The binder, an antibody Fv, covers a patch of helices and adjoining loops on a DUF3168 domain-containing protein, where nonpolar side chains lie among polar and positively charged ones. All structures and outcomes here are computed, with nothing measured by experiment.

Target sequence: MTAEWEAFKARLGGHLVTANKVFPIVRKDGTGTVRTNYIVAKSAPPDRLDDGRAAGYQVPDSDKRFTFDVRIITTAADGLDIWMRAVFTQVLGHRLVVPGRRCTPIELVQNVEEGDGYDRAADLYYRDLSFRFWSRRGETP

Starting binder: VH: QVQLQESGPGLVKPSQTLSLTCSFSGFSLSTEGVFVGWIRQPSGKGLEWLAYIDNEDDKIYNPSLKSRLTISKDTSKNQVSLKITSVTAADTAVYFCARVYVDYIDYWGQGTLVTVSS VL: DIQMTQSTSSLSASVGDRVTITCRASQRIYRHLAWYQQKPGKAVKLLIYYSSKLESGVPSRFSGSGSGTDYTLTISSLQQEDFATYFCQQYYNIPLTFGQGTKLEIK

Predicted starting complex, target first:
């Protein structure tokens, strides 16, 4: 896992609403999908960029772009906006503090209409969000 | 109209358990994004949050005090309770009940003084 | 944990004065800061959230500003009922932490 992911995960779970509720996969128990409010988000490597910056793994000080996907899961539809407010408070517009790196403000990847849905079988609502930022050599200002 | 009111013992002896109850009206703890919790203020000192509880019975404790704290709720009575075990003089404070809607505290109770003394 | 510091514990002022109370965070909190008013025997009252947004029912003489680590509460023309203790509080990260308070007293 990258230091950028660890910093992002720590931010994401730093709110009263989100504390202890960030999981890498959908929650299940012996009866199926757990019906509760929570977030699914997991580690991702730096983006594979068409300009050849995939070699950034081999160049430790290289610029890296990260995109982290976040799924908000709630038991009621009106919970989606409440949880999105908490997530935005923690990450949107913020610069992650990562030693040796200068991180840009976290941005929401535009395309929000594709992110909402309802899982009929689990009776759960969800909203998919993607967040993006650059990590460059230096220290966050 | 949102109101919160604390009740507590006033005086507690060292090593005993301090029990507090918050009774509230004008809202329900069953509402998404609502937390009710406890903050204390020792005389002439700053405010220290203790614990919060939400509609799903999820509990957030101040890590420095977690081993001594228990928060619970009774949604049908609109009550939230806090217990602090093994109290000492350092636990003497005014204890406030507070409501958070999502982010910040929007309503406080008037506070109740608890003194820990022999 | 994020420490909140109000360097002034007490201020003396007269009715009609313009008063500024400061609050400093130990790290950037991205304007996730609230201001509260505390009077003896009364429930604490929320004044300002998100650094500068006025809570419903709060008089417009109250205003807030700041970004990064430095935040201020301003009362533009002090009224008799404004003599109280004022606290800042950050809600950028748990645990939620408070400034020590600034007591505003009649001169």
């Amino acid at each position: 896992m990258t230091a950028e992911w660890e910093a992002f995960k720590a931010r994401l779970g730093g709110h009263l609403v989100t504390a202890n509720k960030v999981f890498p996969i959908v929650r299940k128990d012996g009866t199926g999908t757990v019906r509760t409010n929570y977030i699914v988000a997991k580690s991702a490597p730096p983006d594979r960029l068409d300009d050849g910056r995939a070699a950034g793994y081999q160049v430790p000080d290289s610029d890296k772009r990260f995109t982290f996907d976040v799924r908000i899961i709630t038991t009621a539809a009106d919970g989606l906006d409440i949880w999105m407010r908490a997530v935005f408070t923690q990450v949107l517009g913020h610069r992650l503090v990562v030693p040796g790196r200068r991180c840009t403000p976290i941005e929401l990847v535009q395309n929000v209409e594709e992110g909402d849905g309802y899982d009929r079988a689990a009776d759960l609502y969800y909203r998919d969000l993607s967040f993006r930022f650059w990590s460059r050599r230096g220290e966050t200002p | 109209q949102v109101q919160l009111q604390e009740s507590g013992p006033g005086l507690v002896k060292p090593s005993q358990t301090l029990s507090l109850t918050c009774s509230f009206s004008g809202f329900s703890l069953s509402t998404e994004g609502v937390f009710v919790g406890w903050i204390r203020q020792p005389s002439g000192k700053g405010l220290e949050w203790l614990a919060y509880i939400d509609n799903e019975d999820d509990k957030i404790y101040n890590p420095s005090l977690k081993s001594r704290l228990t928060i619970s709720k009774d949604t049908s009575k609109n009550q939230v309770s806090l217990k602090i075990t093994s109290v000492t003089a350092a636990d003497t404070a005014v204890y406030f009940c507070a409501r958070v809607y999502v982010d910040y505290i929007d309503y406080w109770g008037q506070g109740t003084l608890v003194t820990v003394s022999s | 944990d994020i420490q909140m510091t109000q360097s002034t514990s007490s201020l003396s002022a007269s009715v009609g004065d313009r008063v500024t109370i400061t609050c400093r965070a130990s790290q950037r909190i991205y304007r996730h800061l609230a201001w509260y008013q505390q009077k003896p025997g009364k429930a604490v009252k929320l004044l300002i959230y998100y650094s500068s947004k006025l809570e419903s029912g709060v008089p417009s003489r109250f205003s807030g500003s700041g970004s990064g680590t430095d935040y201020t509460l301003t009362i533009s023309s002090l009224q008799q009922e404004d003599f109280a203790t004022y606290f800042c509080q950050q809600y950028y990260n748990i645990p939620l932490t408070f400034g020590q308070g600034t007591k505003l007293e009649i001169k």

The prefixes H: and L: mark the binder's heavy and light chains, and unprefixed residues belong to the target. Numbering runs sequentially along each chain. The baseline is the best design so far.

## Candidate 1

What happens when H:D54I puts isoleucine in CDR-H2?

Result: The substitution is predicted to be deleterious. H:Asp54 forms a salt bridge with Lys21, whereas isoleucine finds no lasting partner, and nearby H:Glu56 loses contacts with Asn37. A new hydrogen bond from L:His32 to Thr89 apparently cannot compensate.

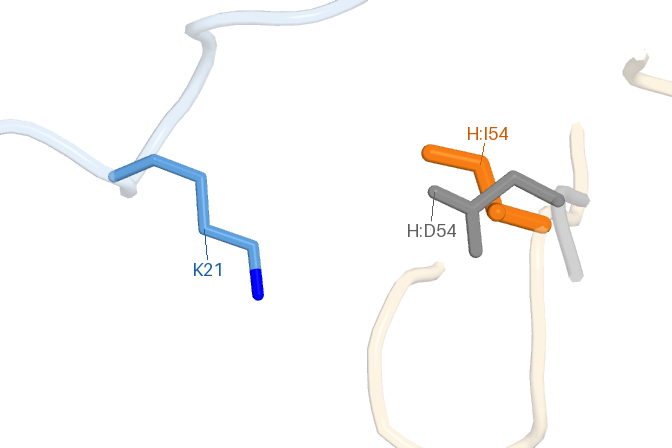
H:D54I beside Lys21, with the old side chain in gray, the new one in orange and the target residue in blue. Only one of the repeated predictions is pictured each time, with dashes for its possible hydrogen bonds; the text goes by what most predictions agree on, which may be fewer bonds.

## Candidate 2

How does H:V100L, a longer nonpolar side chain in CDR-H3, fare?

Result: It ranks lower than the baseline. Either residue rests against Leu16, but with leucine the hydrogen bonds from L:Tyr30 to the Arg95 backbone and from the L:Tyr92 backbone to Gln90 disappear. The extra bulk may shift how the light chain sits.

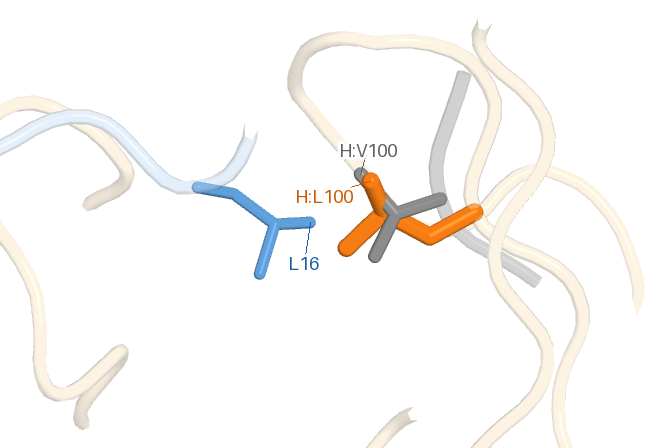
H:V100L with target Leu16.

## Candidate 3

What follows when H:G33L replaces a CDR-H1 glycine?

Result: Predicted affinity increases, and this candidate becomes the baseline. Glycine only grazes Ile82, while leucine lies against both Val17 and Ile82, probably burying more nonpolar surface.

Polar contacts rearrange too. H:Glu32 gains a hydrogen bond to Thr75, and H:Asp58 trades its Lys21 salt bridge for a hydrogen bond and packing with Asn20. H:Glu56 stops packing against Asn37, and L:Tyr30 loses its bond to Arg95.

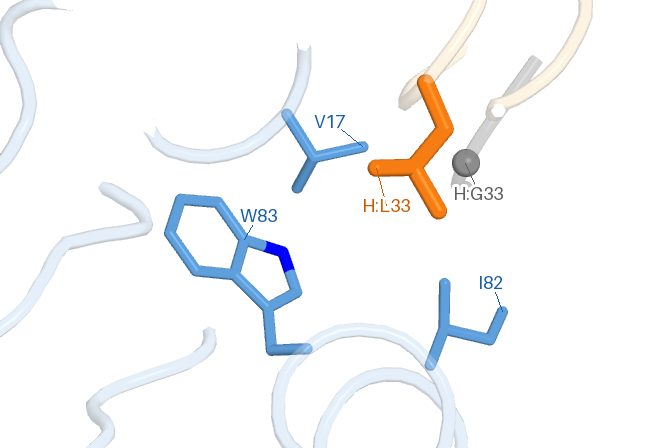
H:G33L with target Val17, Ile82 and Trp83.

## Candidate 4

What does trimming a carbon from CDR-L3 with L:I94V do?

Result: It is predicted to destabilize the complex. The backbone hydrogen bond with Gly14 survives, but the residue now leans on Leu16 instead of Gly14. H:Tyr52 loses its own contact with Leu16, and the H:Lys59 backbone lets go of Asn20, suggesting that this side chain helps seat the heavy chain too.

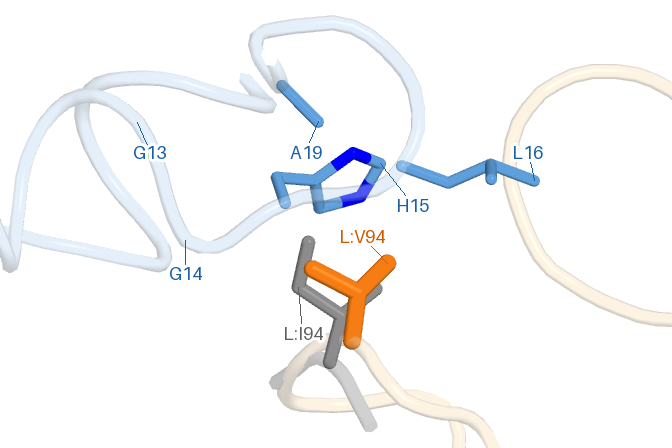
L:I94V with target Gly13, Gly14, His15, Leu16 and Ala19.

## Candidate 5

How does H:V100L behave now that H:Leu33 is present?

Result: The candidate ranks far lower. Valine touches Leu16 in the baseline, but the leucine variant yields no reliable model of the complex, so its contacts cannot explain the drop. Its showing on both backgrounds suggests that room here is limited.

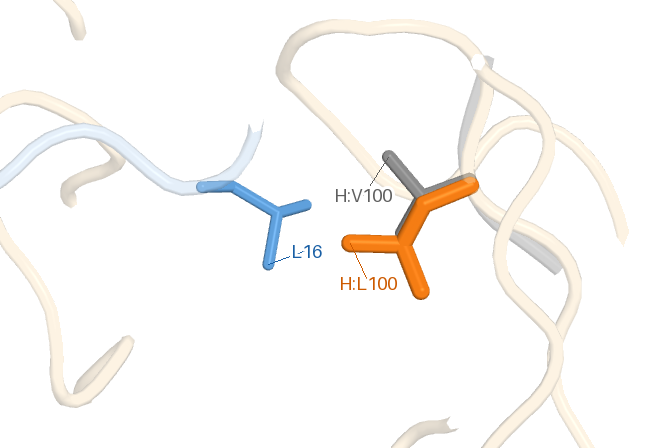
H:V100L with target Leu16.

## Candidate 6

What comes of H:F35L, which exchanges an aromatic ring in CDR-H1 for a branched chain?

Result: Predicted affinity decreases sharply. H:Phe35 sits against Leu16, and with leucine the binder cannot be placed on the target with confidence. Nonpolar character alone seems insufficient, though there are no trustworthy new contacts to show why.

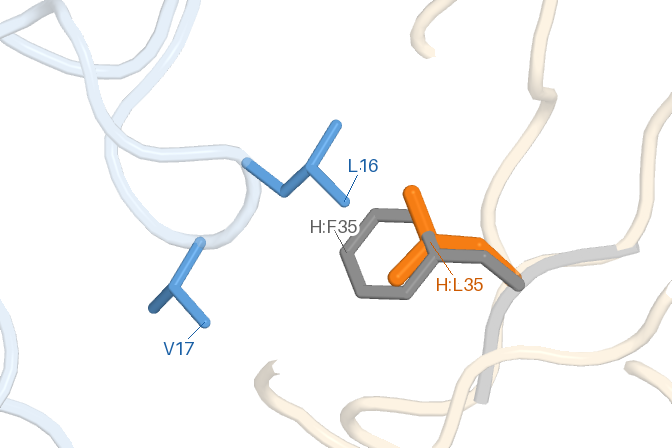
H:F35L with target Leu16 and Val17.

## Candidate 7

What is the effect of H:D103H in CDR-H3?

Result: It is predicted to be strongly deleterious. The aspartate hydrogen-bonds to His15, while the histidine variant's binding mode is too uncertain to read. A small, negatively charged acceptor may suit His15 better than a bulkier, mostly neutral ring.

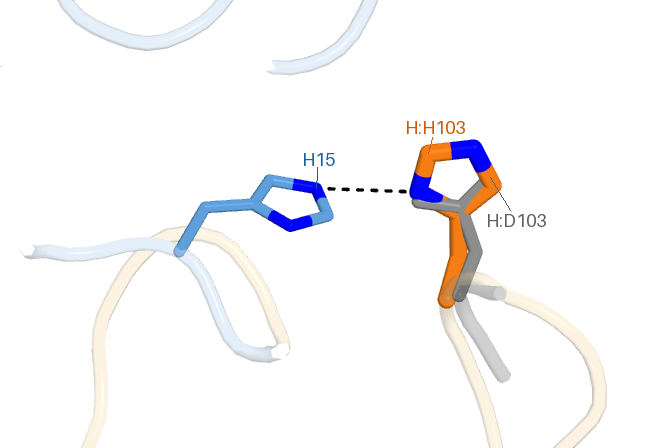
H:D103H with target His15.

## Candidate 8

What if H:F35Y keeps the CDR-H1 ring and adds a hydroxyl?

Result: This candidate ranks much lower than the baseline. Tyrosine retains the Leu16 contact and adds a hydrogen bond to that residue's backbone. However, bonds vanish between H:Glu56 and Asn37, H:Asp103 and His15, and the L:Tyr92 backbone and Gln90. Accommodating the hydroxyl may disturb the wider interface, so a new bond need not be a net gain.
- - - - - - -
What the task requires: Your answer must be the number of lines above that contain the word "isoleucine", stated alone.

Written reply: 2